-- MATERIAL PROVIDED follows --

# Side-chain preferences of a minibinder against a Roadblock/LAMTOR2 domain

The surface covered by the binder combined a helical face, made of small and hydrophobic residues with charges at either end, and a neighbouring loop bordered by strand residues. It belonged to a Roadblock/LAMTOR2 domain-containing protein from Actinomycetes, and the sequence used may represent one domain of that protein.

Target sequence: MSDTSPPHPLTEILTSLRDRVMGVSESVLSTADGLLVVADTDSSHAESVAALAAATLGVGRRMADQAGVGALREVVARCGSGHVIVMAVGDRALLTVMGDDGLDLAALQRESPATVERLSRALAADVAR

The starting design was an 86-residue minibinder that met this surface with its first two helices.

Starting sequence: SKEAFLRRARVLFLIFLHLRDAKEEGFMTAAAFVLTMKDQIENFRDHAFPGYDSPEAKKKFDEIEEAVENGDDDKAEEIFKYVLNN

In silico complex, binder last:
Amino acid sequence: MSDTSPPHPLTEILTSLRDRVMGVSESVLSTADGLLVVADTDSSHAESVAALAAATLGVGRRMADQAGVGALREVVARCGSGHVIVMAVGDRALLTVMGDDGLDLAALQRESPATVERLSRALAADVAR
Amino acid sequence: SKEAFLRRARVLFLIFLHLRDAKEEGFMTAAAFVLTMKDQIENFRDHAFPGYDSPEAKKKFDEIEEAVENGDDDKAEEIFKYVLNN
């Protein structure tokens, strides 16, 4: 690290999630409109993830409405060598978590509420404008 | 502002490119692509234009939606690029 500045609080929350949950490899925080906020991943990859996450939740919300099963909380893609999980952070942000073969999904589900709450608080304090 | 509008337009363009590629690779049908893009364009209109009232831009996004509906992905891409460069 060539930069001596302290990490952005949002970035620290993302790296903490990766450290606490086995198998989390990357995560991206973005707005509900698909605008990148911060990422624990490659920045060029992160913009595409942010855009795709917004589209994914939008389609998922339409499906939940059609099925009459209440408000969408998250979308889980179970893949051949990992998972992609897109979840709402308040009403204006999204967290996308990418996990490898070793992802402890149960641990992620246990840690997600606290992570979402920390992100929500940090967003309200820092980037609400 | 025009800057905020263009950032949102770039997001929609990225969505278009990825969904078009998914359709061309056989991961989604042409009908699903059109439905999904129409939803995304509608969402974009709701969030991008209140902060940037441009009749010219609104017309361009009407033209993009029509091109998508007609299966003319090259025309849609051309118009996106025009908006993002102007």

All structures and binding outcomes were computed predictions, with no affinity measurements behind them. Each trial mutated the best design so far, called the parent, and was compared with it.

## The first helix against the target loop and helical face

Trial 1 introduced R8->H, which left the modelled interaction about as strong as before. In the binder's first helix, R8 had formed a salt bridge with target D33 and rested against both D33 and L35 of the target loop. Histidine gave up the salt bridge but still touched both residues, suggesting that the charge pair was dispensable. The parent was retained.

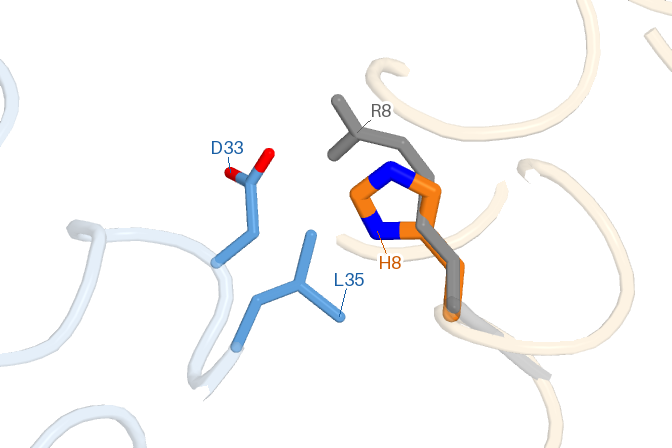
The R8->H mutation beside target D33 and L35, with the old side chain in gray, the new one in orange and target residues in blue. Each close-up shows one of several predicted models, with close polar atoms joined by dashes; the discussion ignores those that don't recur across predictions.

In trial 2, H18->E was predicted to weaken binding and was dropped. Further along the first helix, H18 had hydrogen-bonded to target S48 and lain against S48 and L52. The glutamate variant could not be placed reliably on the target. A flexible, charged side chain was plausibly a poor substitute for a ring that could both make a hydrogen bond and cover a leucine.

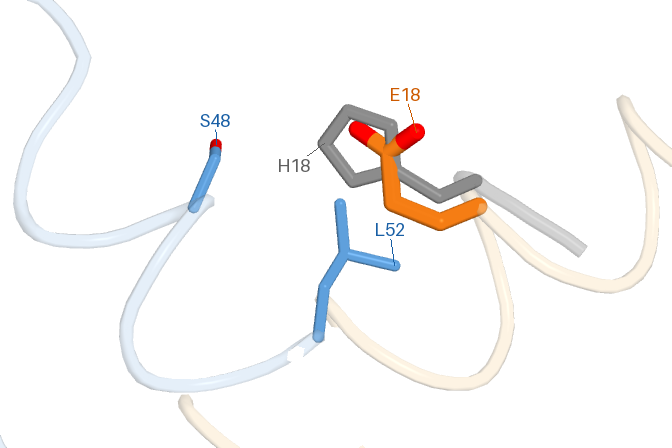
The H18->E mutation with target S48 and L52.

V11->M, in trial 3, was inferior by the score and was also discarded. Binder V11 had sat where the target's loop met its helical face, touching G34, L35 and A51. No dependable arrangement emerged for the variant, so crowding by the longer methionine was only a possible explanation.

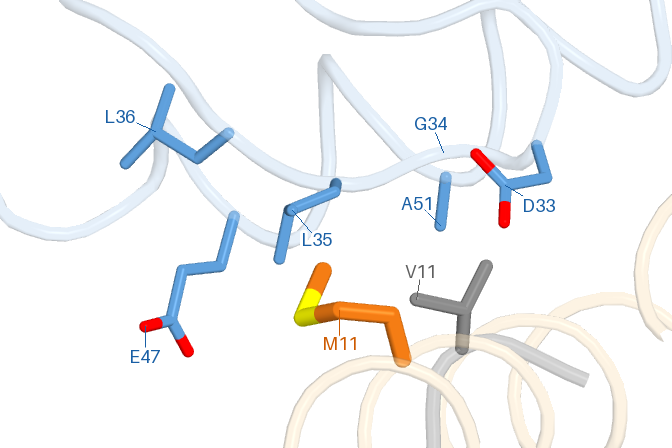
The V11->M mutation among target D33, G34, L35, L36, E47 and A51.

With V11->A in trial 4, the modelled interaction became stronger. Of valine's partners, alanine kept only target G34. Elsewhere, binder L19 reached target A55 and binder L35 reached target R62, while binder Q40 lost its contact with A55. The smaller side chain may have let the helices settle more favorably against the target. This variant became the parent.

-- MATERIAL PROVIDED concluded --

§ WHAT TO WORK ON:
An exact transcription of the data above is needed, without the pictures.

§ WRITTEN ANSWER:
# Side-chain preferences of a minibinder against a Roadblock/LAMTOR2 domain

The surface covered by the binder combined a helical face, made of small and hydrophobic residues with charges at either end, and a neighbouring loop bordered by strand residues. It belonged to a Roadblock/LAMTOR2 domain-containing protein from Actinomycetes, and the sequence used may represent one domain of that protein.

Target sequence: MSDTSPPHPLTEILTSLRDRVMGVSESVLSTADGLLVVADTDSSHAESVAALAAATLGVGRRMADQAGVGALREVVARCGSGHVIVMAVGDRALLTVMGDDGLDLAALQRESPATVERLSRALAADVAR

The starting design was an 86-residue minibinder that met this surface with its first two helices.

Starting sequence: SKEAFLRRARVLFLIFLHLRDAKEEGFMTAAAFVLTMKDQIENFRDHAFPGYDSPEAKKKFDEIEEAVENGDDDKAEEIFKYVLNN

In silico complex, binder last:
Amino acid sequence: MSDTSPPHPLTEILTSLRDRVMGVSESVLSTADGLLVVADTDSSHAESVAALAAATLGVGRRMADQAGVGALREVVARCGSGHVIVMAVGDRALLTVMGDDGLDLAALQRESPATVERLSRALAADVAR
Amino acid sequence: SKEAFLRRARVLFLIFLHLRDAKEEGFMTAAAFVLTMKDQIENFRDHAFPGYDSPEAKKKFDEIEEAVENGDDDKAEEIFKYVLNN
């Protein structure tokens, strides 16, 4: 690290999630409109993830409405060598978590509420404008 | 502002490119692509234009939606690029 500045609080929350949950490899925080906020991943990859996450939740919300099963909380893609999980952070942000073969999904589900709450608080304090 | 509008337009363009590629690779049908893009364009209109009232831009996004509906992905891409460069 060539930069001596302290990490952005949002970035620290993302790296903490990766450290606490086995198998989390990357995560991206973005707005509900698909605008990148911060990422624990490659920045060029992160913009595409942010855009795709917004589209994914939008389609998922339409499906939940059609099925009459209440408000969408998250979308889980179970893949051949990992998972992609897109979840709402308040009403204006999204967290996308990418996990490898070793992802402890149960641990992620246990840690997600606290992570979402920390992100929500940090967003309200820092980037609400 | 025009800057905020263009950032949102770039997001929609990225969505278009990825969904078009998914359709061309056989991961989604042409009908699903059109439905999904129409939803995304509608969402974009709701969030991008209140902060940037441009009749010219609104017309361009009407033209993009029509091109998508007609299966003319090259025309849609051309118009996106025009908006993002102007």

All structures and binding outcomes were computed predictions, with no affinity measurements behind them. Each trial mutated the best design so far, called the parent, and was compared with it.

## The first helix against the target loop and helical face

Trial 1 introduced R8->H, which left the modelled interaction about as strong as before. In the binder's first helix, R8 had formed a salt bridge with target D33 and rested against both D33 and L35 of the target loop. Histidine gave up the salt bridge but still touched both residues, suggesting that the charge pair was dispensable. The parent was retained.

The R8->H mutation beside target D33 and L35, with the old side chain in gray, the new one in orange and target residues in blue. Each close-up shows one of several predicted models, with close polar atoms joined by dashes; the discussion ignores those that don't recur across predictions.

In trial 2, H18->E was predicted to weaken binding and was dropped. Further along the first helix, H18 had hydrogen-bonded to target S48 and lain against S48 and L52. The glutamate variant could not be placed reliably on the target. A flexible, charged side chain was plausibly a poor substitute for a ring that could both make a hydrogen bond and cover a leucine.

The H18->E mutation with target S48 and L52.

V11->M, in trial 3, was inferior by the score and was also discarded. Binder V11 had sat where the target's loop met its helical face, touching G34, L35 and A51. No dependable arrangement emerged for the variant, so crowding by the longer methionine was only a possible explanation.

The V11->M mutation among target D33, G34, L35, L36, E47 and A51.

With V11->A in trial 4, the modelled interaction became stronger. Of valine's partners, alanine kept only target G34. Elsewhere, binder L19 reached target A55 and binder L35 reached target R62, while binder Q40 lost its contact with A55. The smaller side chain may have let the helices settle more favorably against the target. This variant became the parent.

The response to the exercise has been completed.